Pour ses deux collègues, en revanche, la priorité va à la revalorisation des salaires des ouvriers non diplômés, mais pourtant qualifiés par leur pratique professionnelle: «On nous confie parfois la responsabilité d'un chantier. Mais aucune bonification salariale en vue. Je fais même le travail des gars qui ont un CFC quand ils n'y arrivent pas», assure un ouvrier, qui préfère garder l'anonymat. A nouveau, le thème de la retraite revient sur les lèvres. Lorsqu'un ouvrier doute de l'importance d'être syndiqué, Serge Aymon tranche: «80% des maçons sont membres d'un syndicat. Résultat: ils ont pu obtenir la retraite à 60 ans.» Plus loin, dans un couloir, deux plâtriers peintres posent pinceaux et rouleaux pour saisir les stylos Unia tendus par le syndicaliste. Thierry, 28 ans, insiste sur les salaires minimaux, puis enchaîne à son tour sur le congé paternité: «Mon frère a eu une petite fille. J'ai vu que c'était compliqué!»

Primes maladie et repas
Rentrés au syndicat, une pile d'une centaine de questionnaires remplis depuis quelques jours nous fait de l'œil.
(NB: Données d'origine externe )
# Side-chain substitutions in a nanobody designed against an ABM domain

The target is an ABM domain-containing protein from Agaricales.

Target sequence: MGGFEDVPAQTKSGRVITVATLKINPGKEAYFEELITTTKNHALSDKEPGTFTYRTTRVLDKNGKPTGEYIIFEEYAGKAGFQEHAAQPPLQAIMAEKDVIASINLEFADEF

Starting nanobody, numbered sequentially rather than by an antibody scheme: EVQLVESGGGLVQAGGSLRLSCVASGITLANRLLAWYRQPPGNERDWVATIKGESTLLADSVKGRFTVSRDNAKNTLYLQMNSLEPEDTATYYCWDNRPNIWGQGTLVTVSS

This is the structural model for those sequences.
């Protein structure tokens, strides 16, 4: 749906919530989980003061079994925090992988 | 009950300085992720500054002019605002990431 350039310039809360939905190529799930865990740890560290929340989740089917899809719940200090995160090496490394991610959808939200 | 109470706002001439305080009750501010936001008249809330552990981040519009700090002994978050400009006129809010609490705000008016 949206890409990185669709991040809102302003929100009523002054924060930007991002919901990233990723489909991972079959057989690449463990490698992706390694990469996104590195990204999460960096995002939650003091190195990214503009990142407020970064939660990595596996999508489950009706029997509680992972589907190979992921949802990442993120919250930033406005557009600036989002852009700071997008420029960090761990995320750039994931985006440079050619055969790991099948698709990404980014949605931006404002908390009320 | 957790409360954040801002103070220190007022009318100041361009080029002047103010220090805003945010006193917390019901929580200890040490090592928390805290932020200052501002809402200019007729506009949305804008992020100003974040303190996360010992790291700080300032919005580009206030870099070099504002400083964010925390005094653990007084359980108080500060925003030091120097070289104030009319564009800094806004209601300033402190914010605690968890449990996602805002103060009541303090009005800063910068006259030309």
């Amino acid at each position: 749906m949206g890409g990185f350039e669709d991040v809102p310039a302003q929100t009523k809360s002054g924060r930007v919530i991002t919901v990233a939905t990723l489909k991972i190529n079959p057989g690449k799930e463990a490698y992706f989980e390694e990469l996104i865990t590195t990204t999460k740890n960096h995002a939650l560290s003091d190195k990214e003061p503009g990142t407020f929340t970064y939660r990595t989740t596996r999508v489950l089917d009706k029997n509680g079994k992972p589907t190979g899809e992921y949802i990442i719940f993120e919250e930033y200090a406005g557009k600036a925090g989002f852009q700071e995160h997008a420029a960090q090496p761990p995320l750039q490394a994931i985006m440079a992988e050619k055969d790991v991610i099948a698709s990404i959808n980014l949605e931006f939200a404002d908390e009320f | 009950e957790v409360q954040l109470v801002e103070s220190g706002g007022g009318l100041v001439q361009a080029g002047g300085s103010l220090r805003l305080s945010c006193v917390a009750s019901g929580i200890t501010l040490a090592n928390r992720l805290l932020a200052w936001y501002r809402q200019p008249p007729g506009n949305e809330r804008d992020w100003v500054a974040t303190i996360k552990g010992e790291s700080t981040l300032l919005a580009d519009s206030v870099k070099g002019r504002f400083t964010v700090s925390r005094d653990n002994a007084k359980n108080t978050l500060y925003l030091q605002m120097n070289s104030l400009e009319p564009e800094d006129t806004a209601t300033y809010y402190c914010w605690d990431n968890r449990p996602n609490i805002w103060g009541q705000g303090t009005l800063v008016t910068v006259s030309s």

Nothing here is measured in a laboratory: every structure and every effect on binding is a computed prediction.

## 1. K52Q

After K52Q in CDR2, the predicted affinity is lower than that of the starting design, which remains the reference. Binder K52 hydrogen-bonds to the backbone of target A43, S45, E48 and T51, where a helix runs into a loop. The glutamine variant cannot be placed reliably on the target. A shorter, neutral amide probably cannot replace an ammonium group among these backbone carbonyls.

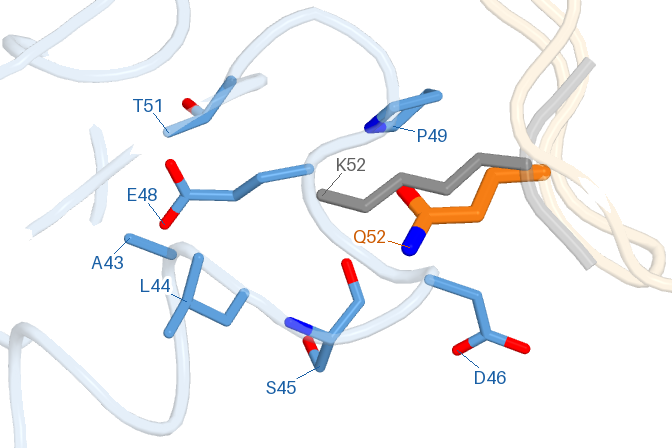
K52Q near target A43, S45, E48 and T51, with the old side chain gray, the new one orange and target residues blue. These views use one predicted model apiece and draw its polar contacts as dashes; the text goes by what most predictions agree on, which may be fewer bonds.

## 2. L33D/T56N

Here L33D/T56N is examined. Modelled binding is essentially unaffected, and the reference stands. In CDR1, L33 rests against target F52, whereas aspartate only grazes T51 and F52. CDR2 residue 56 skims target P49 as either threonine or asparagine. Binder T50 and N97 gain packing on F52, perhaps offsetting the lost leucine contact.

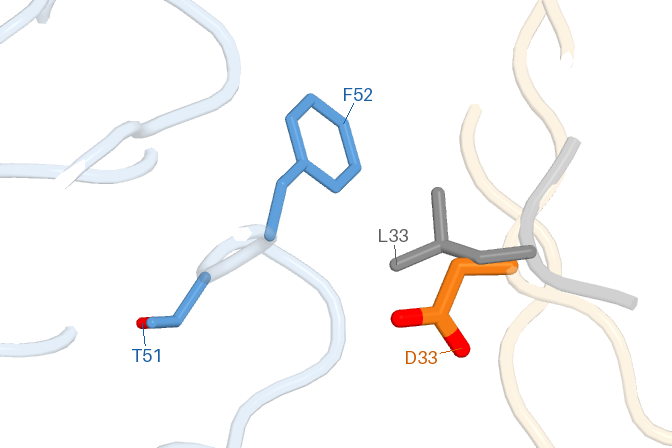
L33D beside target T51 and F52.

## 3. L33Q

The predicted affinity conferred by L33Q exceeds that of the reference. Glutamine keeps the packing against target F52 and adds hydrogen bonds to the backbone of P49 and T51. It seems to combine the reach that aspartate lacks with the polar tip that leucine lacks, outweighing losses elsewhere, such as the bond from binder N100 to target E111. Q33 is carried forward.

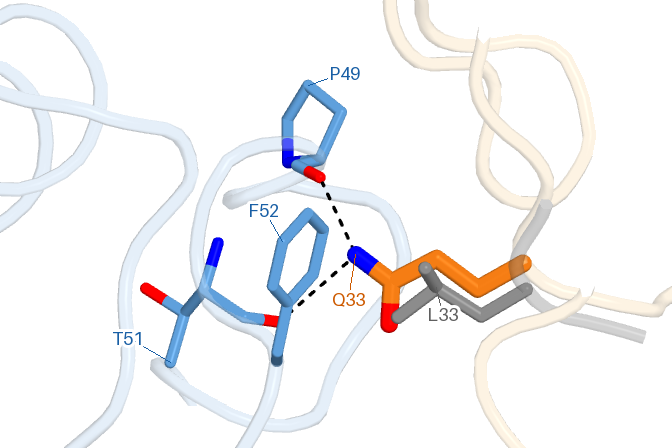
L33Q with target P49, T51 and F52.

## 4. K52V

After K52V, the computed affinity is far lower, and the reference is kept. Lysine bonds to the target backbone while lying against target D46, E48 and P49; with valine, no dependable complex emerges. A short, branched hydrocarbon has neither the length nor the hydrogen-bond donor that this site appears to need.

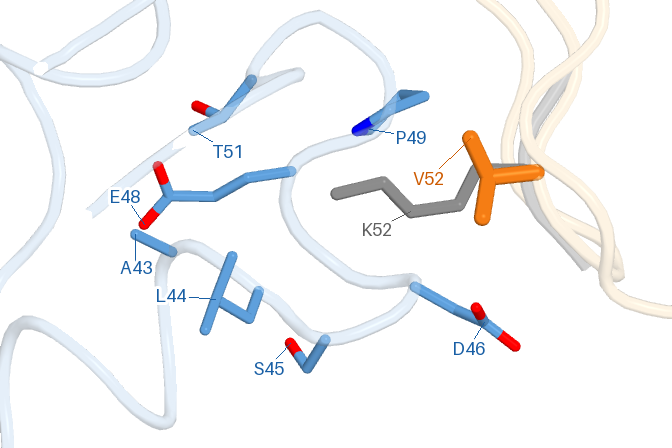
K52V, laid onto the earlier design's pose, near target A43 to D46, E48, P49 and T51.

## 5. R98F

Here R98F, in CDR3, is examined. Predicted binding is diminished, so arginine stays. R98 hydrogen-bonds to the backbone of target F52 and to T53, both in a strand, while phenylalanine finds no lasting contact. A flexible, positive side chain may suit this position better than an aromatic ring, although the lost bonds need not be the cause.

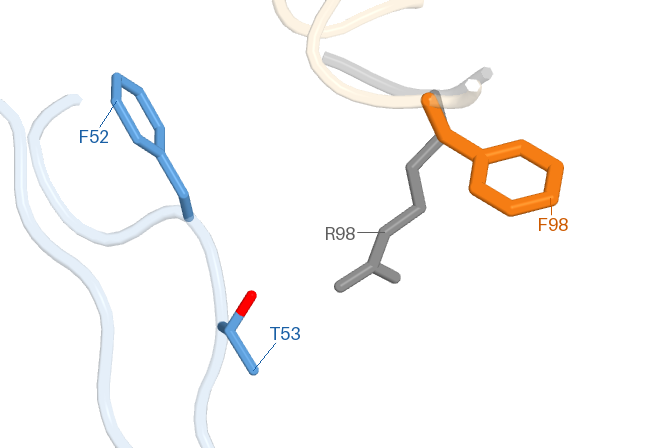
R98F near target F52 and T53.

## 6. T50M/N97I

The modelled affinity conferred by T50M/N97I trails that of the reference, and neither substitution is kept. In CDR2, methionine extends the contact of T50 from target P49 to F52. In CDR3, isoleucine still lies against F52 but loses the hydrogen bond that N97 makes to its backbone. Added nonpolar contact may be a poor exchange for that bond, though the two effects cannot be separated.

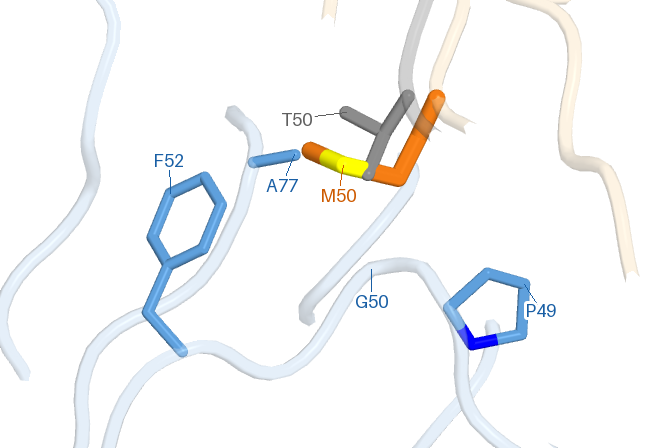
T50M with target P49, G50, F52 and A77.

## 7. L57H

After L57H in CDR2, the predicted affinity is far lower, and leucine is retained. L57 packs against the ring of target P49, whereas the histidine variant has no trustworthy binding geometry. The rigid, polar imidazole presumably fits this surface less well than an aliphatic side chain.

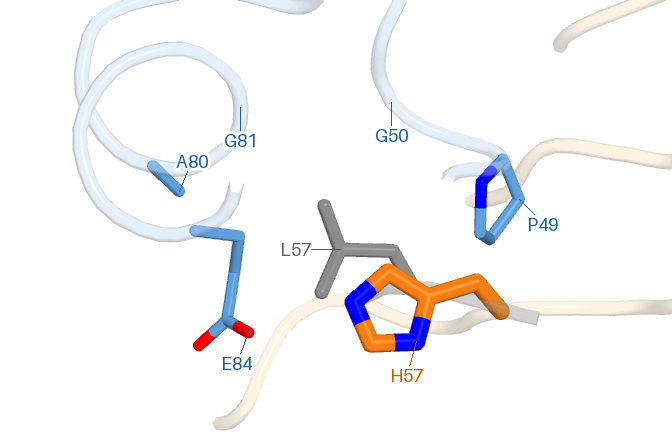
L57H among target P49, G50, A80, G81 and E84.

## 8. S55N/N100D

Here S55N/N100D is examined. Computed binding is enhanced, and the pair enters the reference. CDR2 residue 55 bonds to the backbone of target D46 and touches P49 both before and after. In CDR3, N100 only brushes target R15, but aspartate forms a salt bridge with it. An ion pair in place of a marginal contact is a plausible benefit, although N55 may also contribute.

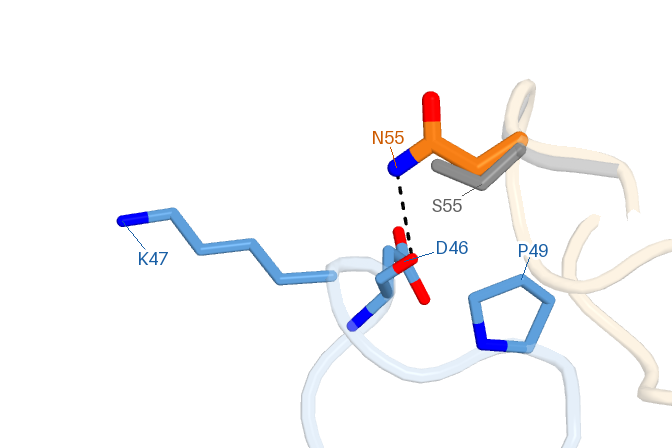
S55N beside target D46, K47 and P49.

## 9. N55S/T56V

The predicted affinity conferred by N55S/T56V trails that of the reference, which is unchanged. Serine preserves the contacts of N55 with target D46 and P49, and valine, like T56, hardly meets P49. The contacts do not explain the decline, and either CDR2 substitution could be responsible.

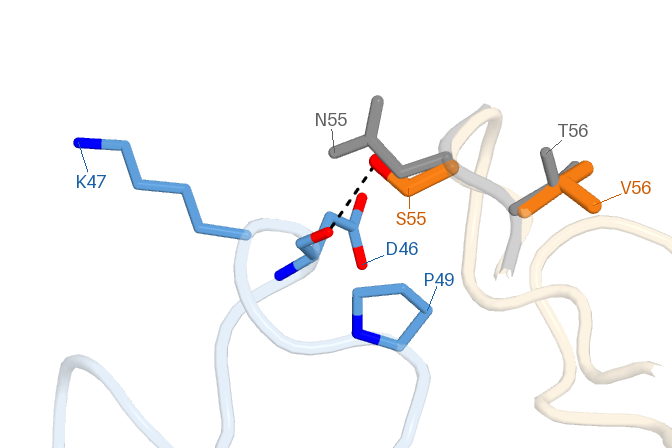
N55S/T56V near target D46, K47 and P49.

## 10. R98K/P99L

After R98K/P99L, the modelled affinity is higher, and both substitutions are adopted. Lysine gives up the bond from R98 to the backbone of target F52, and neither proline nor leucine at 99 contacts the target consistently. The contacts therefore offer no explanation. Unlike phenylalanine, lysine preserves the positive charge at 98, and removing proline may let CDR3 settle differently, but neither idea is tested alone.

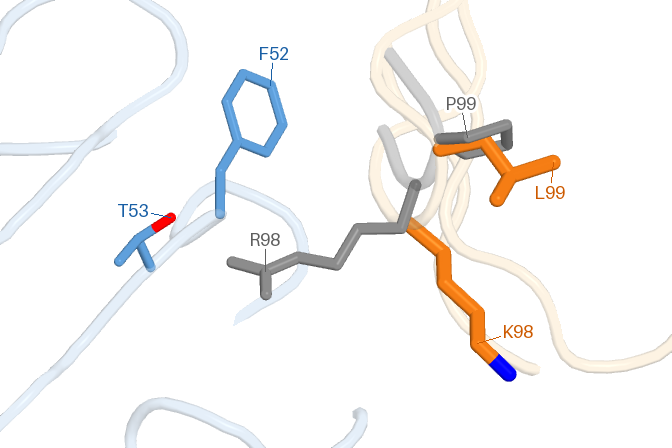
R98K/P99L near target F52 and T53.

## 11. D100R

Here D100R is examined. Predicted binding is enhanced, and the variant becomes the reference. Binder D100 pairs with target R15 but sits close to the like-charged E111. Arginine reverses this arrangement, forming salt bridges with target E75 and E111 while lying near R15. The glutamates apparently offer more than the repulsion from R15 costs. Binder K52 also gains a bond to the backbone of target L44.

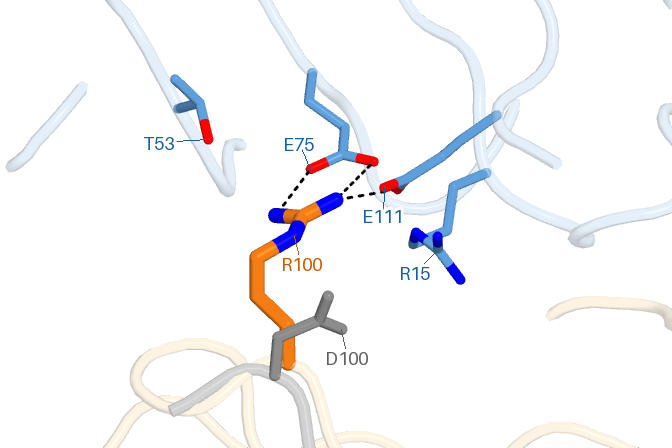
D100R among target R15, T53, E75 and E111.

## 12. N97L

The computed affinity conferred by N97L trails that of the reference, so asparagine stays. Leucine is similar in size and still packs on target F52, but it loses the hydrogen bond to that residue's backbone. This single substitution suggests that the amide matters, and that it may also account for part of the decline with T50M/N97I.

Et si on analysait un petit échantillon? Sur 30 feuillets pris au hasard, trois questions se profilent d'emblée, sans surprise: l'augmentation des salaires réels et minimaux arrive en tête, suivi de la participation des employeurs au paiement des primes d'assurance maladie (déjà prises en charge partiellement grâce à la convention dans certains cantons) et de la hausse des indemnités pour les repas de midi (lorsque le chantier se situe loin de l'entreprise). Viennent ensuite très nettement le congé paternité, puis le durcissement des sanctions à l'encontre des employeurs lors de dumping salarial. «Si les syndicats ne se démenaient pas, les employeurs embaucheraient des personnes de l'extérieur qu'ils paieraient moins», résumait Cesar, le jeune menuisier, quelques minutes plus tôt.